The lead author of the plan to remove services from Portlaoise hospital is prepared to engage in a public consultation process but cannot do so without the go-ahead from the Minister for Health.
The Dublin Midlands Hospital Group’s Chief Executive Dr Susan O’Reilly has, to date, declined to engage directly with the public and politicians on the plan. The stance to date has been that any engagement with the public would only take place upon its implementation.
In an interview with the Leinster Express she said the DMHG wanted to consult beyond the medical world but was not given the green light by to do so by the Department.
Dr O’Reilly insisted the Dublin Midlands Hospital, Portlaoise is a very good and safe hospital. While she stood over the plan which would see the hospital radically reconfigured, she said it is not too late to hear the views of the public.
She said that Department of Health’s insistence on confidentiality had restricted such a process from taking place heretofore.
“Personally, I welcome engagement. It was regarded as a confidential report to the Minister (for Health) to decide on policy. My own view is that I prefer to be very open minded and engaging with the public and professionals and with expert advice. So I think it is never to late to do that (consultation),” she said.
Dr O’Reilly agreed with a suggested consultation period lasting six months but added that to date the plan has been seen as ‘very much a confidential report’ from the Minister’s point of view.
“I would have hoped there would have been a willingness to engage on it all the way along because I would like to do that. This report is completed in terms of the interdependencies of services. That job is done. The consultation I would welcome is engagement with focus groups and professional staff to a higher degree,” she said.
“It is not in my gift to do that without the go-ahead from the Department of Health. From my own perspective, we within the group would take guidance from the Minister for Health. I don’t know what his advice is going to be but certainly should his advice be that (to consult) we would certainly proceed,” she said.
Dr O’Reilly said there could be consultation, information sharing and engagement. She said the there was ‘frustration’ in the DMHG that such engagement could not occur but this was due to the enforced confidentially.
“It would be consultation on the proposed plan. This is a proposed plan – I have met the mandate to get the plan to the Department and it is a Ministerial decision about policy,” she said.

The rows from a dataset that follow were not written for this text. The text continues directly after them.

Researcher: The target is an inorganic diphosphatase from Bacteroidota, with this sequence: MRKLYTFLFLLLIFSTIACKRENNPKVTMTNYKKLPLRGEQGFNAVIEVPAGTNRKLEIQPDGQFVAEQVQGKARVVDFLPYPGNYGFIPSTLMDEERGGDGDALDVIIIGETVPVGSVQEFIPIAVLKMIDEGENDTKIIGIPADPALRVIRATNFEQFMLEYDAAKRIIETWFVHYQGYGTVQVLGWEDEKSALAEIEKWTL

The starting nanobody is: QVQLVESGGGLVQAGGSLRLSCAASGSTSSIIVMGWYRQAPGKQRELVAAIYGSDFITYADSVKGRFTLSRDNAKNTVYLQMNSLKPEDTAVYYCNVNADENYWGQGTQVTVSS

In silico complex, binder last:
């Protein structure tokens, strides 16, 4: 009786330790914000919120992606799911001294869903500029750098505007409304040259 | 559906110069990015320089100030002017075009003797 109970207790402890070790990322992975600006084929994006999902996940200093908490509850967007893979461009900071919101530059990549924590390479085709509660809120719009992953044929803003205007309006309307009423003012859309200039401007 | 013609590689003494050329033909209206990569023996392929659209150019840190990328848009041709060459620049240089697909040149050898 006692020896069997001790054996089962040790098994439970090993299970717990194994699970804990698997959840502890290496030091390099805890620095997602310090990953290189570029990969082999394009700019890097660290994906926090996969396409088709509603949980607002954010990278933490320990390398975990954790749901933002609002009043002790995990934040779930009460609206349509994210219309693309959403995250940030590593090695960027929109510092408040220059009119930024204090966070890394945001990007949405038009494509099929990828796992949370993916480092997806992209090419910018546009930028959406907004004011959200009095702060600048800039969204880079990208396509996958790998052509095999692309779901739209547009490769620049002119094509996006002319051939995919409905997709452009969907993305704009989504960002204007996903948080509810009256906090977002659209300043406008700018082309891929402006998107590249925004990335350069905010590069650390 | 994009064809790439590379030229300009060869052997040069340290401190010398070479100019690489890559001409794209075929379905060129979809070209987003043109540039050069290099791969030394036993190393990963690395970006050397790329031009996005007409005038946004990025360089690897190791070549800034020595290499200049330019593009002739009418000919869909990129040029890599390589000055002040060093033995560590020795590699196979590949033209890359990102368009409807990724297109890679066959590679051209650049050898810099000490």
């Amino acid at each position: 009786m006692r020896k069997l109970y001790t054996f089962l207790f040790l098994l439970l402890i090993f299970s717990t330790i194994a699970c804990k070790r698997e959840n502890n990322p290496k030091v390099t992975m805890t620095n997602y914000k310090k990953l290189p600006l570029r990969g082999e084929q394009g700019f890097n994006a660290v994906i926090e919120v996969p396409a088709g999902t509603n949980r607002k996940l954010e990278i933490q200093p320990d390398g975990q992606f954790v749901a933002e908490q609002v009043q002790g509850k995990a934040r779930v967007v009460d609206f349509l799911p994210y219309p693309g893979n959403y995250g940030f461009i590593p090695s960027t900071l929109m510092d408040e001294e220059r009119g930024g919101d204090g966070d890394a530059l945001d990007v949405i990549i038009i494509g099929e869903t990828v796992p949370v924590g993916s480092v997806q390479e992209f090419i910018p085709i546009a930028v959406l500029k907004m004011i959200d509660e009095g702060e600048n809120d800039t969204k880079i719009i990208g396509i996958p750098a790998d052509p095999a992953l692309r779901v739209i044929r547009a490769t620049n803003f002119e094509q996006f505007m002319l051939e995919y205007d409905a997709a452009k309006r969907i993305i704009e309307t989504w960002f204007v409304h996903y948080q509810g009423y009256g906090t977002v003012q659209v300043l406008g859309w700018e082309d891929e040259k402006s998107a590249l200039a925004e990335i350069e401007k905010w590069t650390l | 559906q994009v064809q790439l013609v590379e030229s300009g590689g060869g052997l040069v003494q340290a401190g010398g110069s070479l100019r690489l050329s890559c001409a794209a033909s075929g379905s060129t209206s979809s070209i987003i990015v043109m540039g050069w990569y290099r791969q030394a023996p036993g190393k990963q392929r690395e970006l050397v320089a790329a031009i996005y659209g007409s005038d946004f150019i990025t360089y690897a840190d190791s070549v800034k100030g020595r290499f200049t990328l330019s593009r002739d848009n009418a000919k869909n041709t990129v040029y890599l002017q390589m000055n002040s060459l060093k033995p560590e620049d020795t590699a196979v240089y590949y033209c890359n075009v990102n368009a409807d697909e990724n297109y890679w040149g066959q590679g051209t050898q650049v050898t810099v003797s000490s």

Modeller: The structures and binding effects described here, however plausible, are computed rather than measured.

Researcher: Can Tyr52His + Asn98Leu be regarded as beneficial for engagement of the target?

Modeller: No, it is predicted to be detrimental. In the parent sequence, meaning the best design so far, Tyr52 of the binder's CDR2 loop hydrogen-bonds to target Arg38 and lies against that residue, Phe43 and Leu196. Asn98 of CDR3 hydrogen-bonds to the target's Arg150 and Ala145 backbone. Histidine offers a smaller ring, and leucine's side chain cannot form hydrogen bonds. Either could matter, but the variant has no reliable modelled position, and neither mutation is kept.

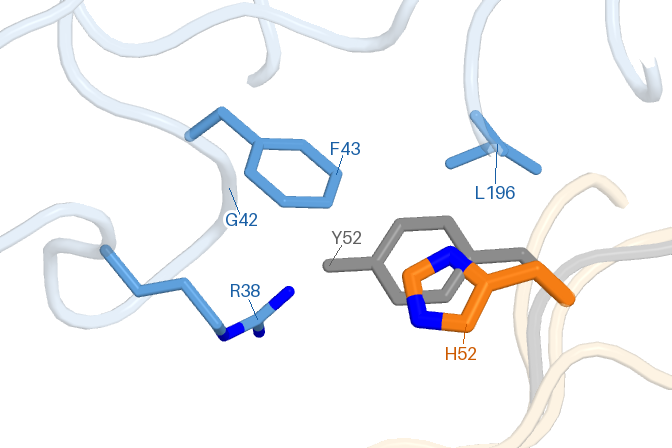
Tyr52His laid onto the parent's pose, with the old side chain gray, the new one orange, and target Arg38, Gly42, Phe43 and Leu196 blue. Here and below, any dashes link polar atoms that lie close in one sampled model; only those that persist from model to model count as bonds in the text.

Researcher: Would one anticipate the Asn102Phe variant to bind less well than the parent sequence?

Dr O’Reilly said she would be open to meeting Laois and other TDs, public representatives and a delegation from the Portlaoise Hospital Action Committee. She felt that now that the plan is in the public domain, consultation was needed.

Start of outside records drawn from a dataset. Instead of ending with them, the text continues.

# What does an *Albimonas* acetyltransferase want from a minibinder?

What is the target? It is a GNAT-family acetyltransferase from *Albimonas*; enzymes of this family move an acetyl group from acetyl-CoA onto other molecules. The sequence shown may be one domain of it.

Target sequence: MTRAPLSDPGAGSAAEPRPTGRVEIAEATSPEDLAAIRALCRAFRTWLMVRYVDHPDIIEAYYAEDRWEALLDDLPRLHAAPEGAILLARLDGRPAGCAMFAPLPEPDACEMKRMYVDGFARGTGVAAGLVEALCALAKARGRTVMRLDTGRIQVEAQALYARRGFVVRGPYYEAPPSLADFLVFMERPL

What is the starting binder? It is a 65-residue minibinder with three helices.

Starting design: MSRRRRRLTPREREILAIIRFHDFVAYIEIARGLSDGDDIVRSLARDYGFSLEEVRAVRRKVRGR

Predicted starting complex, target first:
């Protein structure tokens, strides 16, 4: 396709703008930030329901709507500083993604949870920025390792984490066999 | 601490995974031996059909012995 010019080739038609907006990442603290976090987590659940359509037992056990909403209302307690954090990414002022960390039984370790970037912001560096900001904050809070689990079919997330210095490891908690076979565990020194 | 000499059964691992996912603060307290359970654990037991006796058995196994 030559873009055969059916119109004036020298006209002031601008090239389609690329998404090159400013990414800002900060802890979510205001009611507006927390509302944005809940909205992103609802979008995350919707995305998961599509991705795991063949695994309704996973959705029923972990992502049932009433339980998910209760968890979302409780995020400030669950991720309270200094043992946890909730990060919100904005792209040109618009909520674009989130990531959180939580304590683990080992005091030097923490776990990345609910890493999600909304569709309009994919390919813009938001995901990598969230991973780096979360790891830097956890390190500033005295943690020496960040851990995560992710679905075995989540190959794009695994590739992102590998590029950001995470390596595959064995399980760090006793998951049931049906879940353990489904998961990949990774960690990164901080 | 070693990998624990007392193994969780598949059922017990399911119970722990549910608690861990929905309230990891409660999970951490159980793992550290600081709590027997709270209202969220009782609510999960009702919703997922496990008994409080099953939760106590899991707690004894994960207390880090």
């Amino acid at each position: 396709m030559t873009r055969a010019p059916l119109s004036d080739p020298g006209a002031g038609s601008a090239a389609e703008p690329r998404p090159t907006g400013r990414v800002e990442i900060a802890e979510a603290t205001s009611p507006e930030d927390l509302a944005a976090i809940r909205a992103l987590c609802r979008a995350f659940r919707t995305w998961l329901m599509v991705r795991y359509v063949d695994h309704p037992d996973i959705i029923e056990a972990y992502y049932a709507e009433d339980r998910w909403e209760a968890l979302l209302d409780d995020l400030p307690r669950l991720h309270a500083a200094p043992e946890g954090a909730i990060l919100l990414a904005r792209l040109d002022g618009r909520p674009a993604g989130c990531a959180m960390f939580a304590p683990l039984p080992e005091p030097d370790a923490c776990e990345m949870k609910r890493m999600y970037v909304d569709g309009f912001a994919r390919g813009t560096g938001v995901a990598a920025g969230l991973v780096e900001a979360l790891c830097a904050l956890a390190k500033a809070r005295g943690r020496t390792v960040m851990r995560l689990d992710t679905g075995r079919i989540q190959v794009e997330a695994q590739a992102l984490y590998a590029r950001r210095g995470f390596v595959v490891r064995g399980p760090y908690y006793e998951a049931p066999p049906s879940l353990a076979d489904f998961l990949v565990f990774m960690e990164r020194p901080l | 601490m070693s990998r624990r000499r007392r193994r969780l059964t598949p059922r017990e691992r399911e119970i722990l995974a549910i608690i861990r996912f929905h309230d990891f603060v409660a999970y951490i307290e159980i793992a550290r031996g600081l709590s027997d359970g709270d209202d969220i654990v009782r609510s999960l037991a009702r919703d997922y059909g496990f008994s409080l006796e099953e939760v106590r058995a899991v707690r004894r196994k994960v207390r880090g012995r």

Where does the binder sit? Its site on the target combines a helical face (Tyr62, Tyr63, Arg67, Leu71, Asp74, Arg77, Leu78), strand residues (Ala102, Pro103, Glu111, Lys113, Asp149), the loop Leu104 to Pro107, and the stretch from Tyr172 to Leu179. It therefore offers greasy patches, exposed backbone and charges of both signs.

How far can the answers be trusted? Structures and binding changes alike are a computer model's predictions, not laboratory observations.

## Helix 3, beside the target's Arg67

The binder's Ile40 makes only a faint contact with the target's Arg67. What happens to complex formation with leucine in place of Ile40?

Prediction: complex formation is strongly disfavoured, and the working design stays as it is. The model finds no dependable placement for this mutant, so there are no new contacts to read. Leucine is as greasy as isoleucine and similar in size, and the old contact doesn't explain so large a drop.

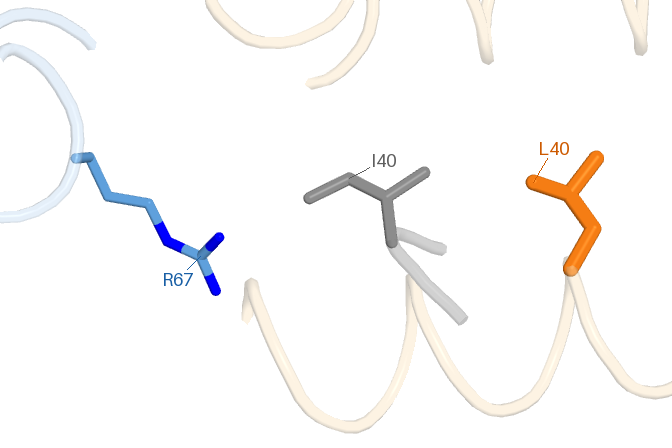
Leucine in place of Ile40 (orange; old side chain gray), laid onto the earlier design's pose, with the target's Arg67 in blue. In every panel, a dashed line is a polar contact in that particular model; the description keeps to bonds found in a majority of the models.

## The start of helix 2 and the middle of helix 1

She also wants to get a message out to the public and patients.
“This is a very good hospital with very good staff absolutely committed to providing safe care and right now they are finding that they feel hurt and worried that they might be viewed as anything other than the very good and excellent people that they are.
“It is very important to say that the hospital is safe and the only concerns that we have around patient care relate to these low volume complex services and the challenges of transferring patients out for certain care,” she said.
She said there has been engagement with individual clinical programmes within the Dublin Midlands Hospital Group, the management of the hospital. She said 50 GPs out of 300 invited attended a meeting in 2015. She said there was a subsequent meeting with GPs which was also attended by current Taoiseach Leo Varadkar.